According to the International Diabetes Federation (IDF), in 2011 over 366 million persons worldwide were diagnosed with diabetes. That number, according to IDF projections is set to rise to 552 million by 2030. Complications due to diabetes remain a major cause of disability, reduced quality of life and death.
Recent data from the Pan American Health Organisation (PAHO) puts Trinidad and Tobago in the unenviable and rather worrisome position of having one of the highest prevalence of diabetes of all the countries in the region of the Americas.
Trinidad and Tobago’s situation is further complicated by the fact that we have one of the highest prevalence, morbidity and mortality rates for Non-Communicable Diseases (NCDs), which includes diabetes, in the Caribbean and these rates have been steadily increasing over time. For a small country of just 1.3 million citizens, NCDs account for over 60% of premature death.

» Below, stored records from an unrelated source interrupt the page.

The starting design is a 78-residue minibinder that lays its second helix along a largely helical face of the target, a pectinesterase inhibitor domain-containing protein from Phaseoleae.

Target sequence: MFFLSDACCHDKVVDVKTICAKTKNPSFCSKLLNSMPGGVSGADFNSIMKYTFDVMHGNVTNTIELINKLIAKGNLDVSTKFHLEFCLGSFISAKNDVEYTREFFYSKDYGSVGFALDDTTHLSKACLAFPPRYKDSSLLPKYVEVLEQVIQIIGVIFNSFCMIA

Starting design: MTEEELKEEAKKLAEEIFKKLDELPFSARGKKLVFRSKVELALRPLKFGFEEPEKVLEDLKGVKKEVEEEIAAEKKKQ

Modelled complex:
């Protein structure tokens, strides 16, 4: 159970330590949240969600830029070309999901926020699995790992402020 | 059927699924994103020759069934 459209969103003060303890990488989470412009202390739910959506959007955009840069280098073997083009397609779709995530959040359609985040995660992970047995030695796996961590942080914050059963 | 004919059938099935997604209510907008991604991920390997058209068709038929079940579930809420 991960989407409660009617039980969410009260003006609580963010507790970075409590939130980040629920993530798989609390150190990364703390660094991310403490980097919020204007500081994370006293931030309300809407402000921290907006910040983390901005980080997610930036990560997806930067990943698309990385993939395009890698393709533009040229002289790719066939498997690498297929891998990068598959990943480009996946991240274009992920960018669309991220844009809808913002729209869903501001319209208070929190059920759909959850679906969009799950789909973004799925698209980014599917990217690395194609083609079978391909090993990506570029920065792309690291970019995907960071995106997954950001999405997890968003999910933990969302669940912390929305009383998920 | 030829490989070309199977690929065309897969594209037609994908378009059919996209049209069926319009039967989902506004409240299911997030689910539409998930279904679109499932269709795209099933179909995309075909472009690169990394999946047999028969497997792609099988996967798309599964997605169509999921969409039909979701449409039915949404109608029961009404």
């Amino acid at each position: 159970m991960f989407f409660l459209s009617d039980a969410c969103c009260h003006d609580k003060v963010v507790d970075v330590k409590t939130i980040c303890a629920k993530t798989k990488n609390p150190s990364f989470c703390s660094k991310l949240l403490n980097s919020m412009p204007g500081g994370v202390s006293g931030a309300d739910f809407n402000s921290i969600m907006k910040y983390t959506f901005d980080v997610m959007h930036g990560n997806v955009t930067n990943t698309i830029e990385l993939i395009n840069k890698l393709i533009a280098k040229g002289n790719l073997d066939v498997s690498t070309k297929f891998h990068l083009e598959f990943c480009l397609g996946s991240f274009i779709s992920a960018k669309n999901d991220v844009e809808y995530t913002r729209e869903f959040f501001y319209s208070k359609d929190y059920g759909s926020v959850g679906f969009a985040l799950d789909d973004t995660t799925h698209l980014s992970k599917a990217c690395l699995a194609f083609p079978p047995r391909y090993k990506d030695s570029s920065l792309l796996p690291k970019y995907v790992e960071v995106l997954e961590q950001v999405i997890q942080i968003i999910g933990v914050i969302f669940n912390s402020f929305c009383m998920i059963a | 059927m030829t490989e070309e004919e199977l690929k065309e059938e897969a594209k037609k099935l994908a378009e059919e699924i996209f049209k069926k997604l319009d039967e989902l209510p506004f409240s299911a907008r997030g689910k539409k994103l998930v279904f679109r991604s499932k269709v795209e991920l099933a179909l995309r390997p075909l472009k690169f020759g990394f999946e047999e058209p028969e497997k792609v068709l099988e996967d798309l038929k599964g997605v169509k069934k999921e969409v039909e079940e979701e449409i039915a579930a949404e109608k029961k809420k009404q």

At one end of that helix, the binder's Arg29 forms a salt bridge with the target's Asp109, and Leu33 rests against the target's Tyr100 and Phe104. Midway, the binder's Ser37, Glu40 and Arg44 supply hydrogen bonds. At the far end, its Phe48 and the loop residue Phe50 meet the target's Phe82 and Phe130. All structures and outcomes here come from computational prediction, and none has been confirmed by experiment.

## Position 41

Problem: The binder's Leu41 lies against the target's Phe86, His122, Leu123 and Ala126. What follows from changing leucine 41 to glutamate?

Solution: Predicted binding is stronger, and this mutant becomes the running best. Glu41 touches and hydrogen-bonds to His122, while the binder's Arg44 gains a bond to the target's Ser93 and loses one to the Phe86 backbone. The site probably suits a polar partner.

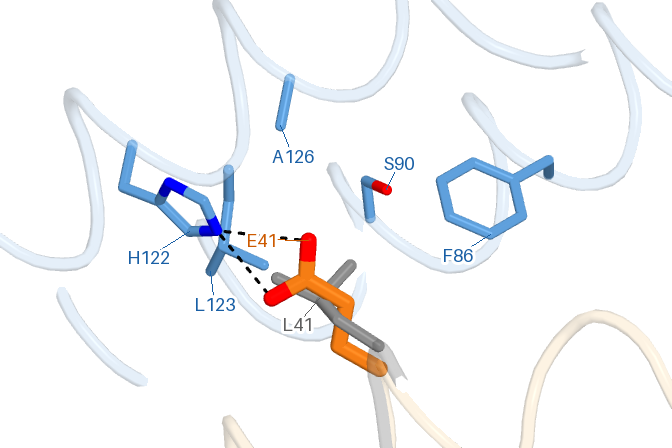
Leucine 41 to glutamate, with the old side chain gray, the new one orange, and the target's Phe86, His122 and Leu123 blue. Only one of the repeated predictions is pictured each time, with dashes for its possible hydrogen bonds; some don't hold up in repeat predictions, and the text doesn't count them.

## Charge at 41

Being largely recognized as lifestyle diseases, NCDs (diabetes, heart disease, cancer, high blood pressure, respiratory disease) are preventable and dependent on an individual’s life choices. Obesity, poor diet (often characterized by high carbohydrate intake and a paucity of fruit and vegetables), tobacco and alcohol intake, physical inactivity; are major influencers in the onset of NCDs.

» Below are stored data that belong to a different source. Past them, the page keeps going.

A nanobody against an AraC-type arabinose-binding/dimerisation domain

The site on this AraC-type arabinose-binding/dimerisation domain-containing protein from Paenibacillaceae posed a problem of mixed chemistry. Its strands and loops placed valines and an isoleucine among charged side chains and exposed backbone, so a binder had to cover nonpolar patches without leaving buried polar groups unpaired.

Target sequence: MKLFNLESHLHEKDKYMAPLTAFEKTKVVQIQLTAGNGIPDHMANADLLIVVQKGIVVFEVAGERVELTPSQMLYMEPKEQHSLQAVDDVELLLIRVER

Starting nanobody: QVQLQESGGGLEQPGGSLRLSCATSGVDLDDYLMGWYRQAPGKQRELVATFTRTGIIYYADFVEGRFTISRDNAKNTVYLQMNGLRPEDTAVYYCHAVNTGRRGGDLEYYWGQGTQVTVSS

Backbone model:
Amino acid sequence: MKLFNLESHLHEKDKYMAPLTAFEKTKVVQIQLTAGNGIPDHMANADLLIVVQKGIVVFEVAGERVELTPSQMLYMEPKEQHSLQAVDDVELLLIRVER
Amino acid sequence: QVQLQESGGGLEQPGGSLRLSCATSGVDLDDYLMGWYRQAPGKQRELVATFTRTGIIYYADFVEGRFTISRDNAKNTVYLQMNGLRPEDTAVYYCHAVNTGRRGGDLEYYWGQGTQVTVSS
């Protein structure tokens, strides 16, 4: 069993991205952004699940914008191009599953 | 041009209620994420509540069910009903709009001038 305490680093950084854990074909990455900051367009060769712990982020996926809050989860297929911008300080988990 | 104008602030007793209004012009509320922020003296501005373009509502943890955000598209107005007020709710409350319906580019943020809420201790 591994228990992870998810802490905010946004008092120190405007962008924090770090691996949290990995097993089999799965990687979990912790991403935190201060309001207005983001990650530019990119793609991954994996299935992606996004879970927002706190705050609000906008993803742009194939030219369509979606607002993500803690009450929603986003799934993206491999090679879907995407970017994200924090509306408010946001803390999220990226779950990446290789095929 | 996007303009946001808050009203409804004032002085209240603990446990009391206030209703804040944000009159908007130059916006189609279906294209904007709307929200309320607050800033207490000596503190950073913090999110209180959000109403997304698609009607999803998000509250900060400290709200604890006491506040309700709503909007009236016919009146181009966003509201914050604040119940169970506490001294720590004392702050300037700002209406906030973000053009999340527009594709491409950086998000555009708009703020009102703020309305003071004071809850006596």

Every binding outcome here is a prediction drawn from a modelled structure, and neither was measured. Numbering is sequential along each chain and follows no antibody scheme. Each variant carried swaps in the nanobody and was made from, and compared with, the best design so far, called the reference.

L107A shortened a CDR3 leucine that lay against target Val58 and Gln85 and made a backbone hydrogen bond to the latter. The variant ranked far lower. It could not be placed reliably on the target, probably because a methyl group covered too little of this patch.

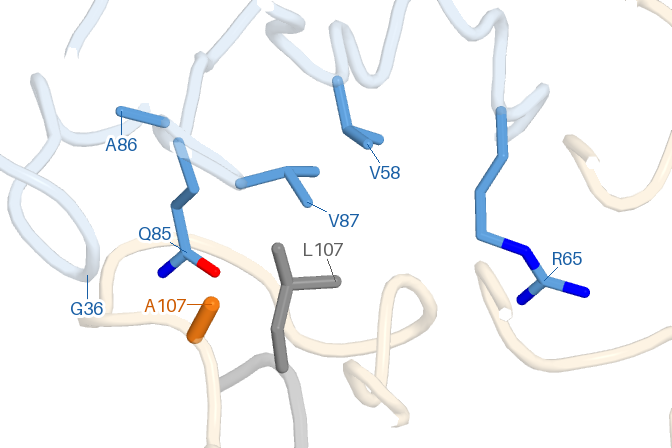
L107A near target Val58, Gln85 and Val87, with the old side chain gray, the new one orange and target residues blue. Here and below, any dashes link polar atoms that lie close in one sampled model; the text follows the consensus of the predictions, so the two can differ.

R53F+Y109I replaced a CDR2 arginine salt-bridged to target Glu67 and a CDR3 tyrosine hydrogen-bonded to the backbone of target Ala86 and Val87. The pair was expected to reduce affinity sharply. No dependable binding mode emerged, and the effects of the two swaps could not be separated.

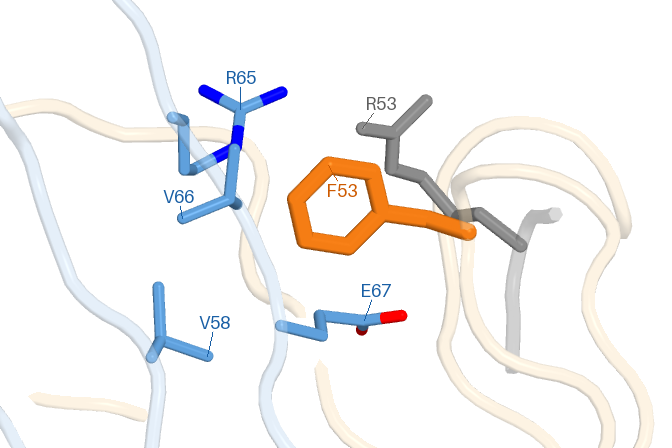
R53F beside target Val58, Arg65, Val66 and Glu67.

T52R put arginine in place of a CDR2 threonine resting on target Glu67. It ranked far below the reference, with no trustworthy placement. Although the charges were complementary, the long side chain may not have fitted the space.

Personal changes in attitudes and behaviour, with regard to healthy living, are imperative and key determinants to treating with the rising epidemic of diabetes and other NCDs locally, regionally and internationally.

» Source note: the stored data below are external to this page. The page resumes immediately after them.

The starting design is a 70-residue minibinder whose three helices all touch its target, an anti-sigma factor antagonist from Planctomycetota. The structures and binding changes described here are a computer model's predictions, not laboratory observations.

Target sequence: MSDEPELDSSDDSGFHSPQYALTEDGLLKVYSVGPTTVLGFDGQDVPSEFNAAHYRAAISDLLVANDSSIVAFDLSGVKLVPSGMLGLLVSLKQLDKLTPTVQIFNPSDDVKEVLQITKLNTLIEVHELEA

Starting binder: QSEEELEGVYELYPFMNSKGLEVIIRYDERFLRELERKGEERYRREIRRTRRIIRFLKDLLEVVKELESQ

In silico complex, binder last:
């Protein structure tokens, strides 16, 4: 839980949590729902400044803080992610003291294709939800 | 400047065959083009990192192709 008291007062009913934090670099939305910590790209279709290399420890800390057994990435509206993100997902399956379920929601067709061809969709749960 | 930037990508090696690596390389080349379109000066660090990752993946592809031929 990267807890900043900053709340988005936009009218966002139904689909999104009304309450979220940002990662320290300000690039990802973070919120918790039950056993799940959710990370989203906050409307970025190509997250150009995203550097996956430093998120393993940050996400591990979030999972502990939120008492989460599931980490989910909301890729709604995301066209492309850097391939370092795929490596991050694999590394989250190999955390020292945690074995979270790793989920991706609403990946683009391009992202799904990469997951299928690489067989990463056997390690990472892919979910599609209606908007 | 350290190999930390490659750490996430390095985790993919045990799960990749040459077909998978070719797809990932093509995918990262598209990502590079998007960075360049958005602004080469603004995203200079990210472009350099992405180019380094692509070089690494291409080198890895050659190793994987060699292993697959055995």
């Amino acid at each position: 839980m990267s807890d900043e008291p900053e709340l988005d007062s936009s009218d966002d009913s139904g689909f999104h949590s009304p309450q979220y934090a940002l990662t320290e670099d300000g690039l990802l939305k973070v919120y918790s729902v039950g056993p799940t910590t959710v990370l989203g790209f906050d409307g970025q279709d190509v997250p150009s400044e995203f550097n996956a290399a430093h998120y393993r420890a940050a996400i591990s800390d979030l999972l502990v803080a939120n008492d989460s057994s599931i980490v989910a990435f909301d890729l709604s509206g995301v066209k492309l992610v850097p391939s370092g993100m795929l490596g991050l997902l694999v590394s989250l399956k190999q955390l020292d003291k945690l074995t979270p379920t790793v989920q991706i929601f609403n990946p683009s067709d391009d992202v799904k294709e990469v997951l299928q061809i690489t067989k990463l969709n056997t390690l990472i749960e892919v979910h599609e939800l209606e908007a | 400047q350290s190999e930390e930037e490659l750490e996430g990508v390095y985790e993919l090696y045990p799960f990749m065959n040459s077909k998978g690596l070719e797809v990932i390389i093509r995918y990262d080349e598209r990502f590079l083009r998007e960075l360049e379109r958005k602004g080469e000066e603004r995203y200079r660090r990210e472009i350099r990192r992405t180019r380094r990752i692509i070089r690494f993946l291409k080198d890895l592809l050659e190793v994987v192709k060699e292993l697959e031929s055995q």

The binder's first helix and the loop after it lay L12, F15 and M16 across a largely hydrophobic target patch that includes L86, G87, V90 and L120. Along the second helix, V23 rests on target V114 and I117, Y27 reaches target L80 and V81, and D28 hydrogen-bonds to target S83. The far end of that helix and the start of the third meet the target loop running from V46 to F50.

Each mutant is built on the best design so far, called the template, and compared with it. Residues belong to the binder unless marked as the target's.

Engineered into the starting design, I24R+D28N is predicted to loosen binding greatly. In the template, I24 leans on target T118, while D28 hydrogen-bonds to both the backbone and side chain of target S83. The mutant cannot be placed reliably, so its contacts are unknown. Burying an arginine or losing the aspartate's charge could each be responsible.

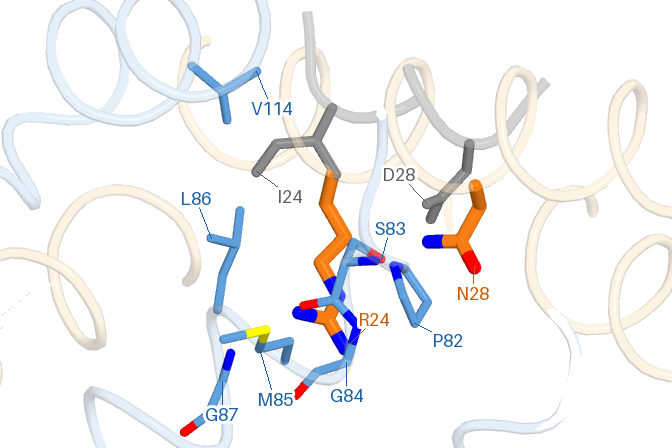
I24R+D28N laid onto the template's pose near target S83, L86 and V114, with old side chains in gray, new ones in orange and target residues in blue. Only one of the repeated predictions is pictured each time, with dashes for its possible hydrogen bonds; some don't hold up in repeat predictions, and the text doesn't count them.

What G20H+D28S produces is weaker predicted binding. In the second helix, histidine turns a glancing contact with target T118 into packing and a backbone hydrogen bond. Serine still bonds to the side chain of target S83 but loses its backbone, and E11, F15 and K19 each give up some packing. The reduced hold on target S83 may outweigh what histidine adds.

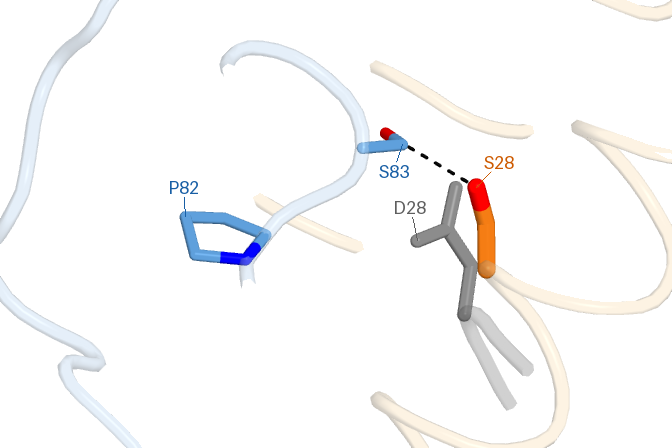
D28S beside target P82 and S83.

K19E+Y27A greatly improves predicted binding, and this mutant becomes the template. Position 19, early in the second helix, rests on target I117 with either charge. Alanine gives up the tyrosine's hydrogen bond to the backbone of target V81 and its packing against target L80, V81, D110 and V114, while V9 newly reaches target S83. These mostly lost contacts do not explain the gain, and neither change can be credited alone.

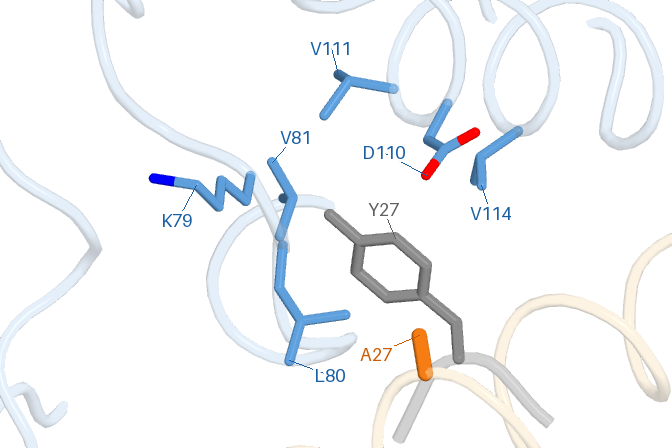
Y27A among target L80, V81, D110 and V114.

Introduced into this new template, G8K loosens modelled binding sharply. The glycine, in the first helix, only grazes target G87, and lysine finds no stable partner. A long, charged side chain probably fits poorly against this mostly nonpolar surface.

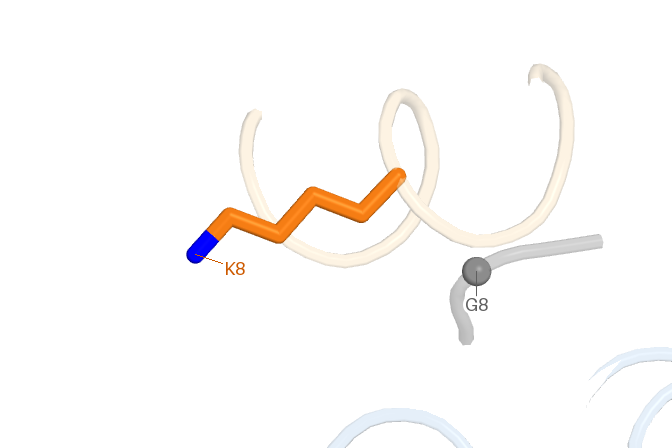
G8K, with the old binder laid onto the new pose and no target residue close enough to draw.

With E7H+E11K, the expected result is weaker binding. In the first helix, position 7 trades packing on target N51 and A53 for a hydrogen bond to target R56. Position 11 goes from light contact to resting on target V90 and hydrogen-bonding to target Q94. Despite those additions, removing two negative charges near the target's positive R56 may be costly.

These changes are particularly necessary within our country’s and the CARICOM Region’s youth population, as data points to an alarming trend of an increase in the risk factors for NCDs (greater consumption of tobacco and alcohol, sedentary lifestyles, unhealthy diets) presenting in our young people.
In Trinidad and Tobago, as in the wider CARICOM Region, we as leaders are facing the very real possibility, of the compromise in the health of our adults of tomorrow, in whose hands lie the future of our countries and the Region, if these trends are not halted and reversed.
Recognising the potential physical, economic and social burdens posed by unchecked NCDs; in December 2012 the Ministry of Health presented the Final Report of the “Trinidad and Tobago Pan American STEPS Chronic Non Communicable Disease Risk Factor Survey”, which was conducted in response to a World Health Organisation call for an integrated approach to the prevention and management of NCDs.
Armed with this data, Trinidad and Tobago is now better positioned to further implement, through the Ministry of Health, our Action Plan for the Prevention and Control of NCDs.
My Government, through the Ministry of Health and in collaboration with Regional and International organisations, will continue to actively promote the adoption of healthier lifestyles in our fight to reduce the prevalence of NCDs in our country.
But much of the success in combatting NCDs ultimately resides with each and every individual. Each person has control over his/her decisions and actions. Responsibility for healthy living rests with YOU!
My Government will ensure that the relevant information and services are available to each and every member of our population to assist you in making positive lifestyle choices.
Collectively, as a Nation, we must endeavour to remove from Trinidad and Tobago, the dubious distinction of having one of the highest prevalence of diabetes in the Americas and one of the highest morbidity and mortality rates due to Non-Communicable Diseases in the Caribbean; to the country in the Americas with the lowest risk factors for and prevalence of NCDs.
Together, we have the power to improve and preserve the health and ultimately the economic development and prosperity of our Nation.